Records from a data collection
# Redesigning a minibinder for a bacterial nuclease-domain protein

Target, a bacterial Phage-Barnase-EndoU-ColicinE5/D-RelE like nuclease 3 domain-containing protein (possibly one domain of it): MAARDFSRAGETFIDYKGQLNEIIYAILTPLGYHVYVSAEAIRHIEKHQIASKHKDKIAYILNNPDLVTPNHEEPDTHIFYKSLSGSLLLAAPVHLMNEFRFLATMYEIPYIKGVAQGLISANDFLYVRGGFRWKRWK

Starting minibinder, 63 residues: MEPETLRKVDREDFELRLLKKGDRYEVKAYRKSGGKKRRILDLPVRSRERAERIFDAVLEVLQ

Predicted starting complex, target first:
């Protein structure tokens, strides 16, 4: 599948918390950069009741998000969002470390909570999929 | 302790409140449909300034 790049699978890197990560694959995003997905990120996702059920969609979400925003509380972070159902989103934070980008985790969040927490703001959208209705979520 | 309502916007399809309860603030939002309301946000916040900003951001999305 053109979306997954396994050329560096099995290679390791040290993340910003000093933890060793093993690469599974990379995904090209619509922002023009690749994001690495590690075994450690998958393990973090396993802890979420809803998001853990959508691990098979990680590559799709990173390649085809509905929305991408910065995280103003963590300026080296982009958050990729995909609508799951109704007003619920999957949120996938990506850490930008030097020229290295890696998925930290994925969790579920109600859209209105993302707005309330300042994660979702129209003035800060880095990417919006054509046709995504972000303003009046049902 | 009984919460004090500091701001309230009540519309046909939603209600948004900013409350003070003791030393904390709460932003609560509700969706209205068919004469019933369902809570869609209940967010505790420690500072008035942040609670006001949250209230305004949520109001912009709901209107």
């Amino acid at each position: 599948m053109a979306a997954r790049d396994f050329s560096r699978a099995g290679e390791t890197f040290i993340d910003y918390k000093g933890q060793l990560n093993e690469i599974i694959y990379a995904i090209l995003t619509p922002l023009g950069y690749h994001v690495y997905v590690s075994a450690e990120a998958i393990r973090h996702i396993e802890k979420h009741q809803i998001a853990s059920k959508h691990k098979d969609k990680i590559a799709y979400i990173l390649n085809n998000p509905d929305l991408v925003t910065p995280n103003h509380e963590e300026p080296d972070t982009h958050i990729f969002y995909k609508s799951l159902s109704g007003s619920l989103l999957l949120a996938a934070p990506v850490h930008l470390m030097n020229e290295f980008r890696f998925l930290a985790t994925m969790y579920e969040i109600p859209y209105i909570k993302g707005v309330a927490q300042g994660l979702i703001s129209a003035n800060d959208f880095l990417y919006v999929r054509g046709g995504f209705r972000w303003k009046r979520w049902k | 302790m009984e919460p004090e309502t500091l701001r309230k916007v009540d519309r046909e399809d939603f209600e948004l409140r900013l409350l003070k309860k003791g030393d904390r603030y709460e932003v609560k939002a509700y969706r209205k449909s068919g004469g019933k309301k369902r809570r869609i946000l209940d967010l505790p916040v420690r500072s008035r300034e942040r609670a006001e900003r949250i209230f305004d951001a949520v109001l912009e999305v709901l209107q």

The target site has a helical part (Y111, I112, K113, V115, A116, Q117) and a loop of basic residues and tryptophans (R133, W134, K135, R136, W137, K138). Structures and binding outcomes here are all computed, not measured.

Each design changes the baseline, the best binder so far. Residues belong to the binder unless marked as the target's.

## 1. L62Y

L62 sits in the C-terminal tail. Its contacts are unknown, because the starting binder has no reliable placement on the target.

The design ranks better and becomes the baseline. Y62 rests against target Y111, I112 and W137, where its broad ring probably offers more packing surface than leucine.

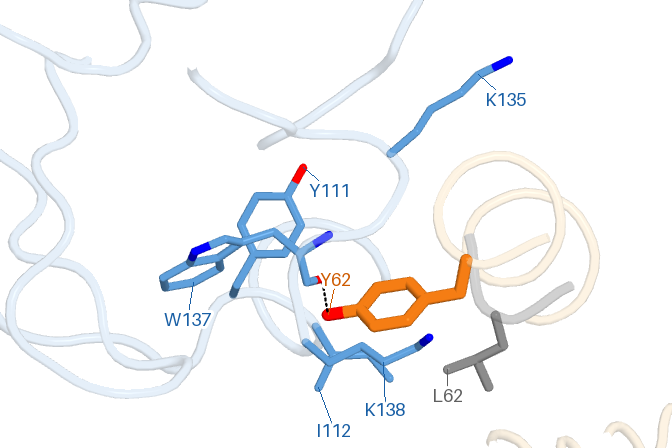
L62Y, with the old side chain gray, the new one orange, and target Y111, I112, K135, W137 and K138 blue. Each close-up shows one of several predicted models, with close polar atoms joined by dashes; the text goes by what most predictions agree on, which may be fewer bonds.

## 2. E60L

■ Exercise details ■
Look above for the line that contains "The target site". Starting there, transcribe every line exactly until you have copied the line that contains "L62 sits in".

■ Task result ■
The target site has a helical part (Y111, I112, K113, V115, A116, Q117) and a loop of basic residues and tryptophans (R133, W134, K135, R136, W137, K138). Structures and binding outcomes here are all computed, not measured.

Each design changes the baseline, the best binder so far. Residues belong to the binder unless marked as the target's.

## 1. L62Y

L62 sits in the C-terminal tail. Its contacts are unknown, because the starting binder has no reliable placement on the target.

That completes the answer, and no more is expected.